Meta expands protection for journalists, human rights defenders vs. online harassment
Facebook's parent firm Meta said it is expanding protection for public figures, including journalists and human rights defenders, against online harassment.
In a statement, Meta said it has rolled out a free digital security and safety program to secure and protect journalists and human rights defenders' digital assets and counter online harassment.
The Journalist Safety Hub would centralize all resources and tools available on its platforms.
“We have made several updates to our Community Standards, including expanding protections for public figures such as journalists and human rights defenders,” the company said.
“We now remove more types of harmful content such as claims about sexual activity, comparisons to animals and attacks through negative physical descriptions.
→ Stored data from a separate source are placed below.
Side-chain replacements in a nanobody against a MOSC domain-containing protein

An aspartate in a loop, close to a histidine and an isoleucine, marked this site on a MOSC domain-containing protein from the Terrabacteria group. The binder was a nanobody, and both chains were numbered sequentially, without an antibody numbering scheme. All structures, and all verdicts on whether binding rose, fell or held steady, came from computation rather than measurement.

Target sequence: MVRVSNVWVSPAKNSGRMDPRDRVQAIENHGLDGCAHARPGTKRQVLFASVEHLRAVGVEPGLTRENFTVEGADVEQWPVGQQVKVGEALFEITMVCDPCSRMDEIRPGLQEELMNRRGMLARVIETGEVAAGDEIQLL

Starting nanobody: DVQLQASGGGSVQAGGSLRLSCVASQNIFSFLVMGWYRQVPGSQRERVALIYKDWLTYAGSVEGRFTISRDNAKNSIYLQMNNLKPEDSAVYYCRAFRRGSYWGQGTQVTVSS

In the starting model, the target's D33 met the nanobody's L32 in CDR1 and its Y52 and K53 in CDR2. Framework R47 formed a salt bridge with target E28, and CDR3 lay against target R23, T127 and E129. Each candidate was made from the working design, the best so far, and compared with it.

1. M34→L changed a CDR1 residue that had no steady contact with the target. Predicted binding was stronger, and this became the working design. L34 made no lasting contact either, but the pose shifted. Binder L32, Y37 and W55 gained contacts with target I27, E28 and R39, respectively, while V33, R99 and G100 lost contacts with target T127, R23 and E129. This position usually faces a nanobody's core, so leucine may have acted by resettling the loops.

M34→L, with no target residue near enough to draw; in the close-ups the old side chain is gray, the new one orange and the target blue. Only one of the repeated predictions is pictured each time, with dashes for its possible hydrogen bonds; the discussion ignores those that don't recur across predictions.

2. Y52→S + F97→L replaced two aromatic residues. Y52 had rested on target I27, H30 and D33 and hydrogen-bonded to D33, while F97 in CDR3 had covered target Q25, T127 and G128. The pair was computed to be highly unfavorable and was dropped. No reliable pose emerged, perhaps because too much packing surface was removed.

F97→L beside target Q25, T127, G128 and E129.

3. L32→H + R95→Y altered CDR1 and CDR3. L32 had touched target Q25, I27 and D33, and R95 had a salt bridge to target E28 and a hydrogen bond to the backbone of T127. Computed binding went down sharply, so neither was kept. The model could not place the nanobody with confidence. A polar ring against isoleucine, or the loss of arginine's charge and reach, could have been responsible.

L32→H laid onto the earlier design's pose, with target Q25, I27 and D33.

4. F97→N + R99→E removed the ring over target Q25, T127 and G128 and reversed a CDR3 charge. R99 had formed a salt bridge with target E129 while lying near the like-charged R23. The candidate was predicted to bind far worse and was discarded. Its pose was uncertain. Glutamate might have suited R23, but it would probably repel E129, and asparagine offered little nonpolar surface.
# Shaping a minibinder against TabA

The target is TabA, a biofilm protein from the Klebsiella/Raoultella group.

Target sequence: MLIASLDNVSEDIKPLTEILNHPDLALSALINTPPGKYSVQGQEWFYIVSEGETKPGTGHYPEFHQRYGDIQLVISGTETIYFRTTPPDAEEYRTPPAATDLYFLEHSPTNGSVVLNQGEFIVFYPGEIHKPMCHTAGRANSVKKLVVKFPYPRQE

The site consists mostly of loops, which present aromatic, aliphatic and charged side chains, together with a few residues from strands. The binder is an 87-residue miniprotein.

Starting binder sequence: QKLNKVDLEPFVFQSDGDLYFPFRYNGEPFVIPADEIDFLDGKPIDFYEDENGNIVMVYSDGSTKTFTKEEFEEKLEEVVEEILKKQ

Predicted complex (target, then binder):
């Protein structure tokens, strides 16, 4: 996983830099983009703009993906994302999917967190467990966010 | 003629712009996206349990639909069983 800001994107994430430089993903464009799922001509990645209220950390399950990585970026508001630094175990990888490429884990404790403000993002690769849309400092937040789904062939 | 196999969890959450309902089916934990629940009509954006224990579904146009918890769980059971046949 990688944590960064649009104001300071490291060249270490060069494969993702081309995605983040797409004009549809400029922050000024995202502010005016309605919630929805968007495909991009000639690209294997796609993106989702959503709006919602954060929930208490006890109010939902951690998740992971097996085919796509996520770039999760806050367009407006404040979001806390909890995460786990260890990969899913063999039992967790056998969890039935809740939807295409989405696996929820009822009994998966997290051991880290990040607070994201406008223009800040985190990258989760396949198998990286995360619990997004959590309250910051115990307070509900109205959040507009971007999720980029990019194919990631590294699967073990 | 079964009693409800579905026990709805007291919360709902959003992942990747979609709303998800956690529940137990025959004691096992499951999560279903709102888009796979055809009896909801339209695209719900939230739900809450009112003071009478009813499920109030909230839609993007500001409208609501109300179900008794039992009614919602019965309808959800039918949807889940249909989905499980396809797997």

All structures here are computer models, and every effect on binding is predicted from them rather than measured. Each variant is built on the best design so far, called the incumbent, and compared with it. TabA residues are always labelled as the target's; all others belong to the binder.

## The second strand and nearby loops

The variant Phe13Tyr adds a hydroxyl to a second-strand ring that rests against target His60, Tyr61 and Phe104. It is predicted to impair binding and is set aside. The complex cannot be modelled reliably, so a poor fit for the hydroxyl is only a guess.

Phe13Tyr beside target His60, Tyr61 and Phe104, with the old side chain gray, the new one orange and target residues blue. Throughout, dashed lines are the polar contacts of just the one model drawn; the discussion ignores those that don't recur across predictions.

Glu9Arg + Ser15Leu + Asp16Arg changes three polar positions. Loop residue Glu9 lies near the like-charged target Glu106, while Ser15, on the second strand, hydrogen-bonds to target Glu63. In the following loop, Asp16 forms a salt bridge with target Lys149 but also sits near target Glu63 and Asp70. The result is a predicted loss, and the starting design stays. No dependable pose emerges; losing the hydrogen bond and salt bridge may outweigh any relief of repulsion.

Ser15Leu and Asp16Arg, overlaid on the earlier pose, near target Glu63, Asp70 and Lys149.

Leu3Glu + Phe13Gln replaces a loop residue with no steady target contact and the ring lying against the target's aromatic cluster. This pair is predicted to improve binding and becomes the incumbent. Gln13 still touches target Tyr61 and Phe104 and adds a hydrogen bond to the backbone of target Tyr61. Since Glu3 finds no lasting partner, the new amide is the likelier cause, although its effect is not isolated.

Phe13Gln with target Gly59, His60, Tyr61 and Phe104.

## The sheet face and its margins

Our policies now also provide stronger protections against gender-based harassment for everyone, including public figures,” it added.
According to Meta, new policies were also launched last year against “mass harassment and brigading” that target individuals at heightened risk of offline harm.
“This includes attacks against dissidents—even if the content on its own wouldn’t violate our policies. We also remove state-linked and adversarial networks of accounts, Pages and Groups that work together to harass or try to silence people,” it said.
“These efforts and updates to policies are informed by our independent Human Rights Impact Assessment Report on the Philippines published in 2021,” it added.
It also earlier shared new strategies it will be implementing against COVID-19 misinformation and for the May 2022 polls. It earlier removed 24 million pieces of false COVID-19 and vaccine content on Facebook.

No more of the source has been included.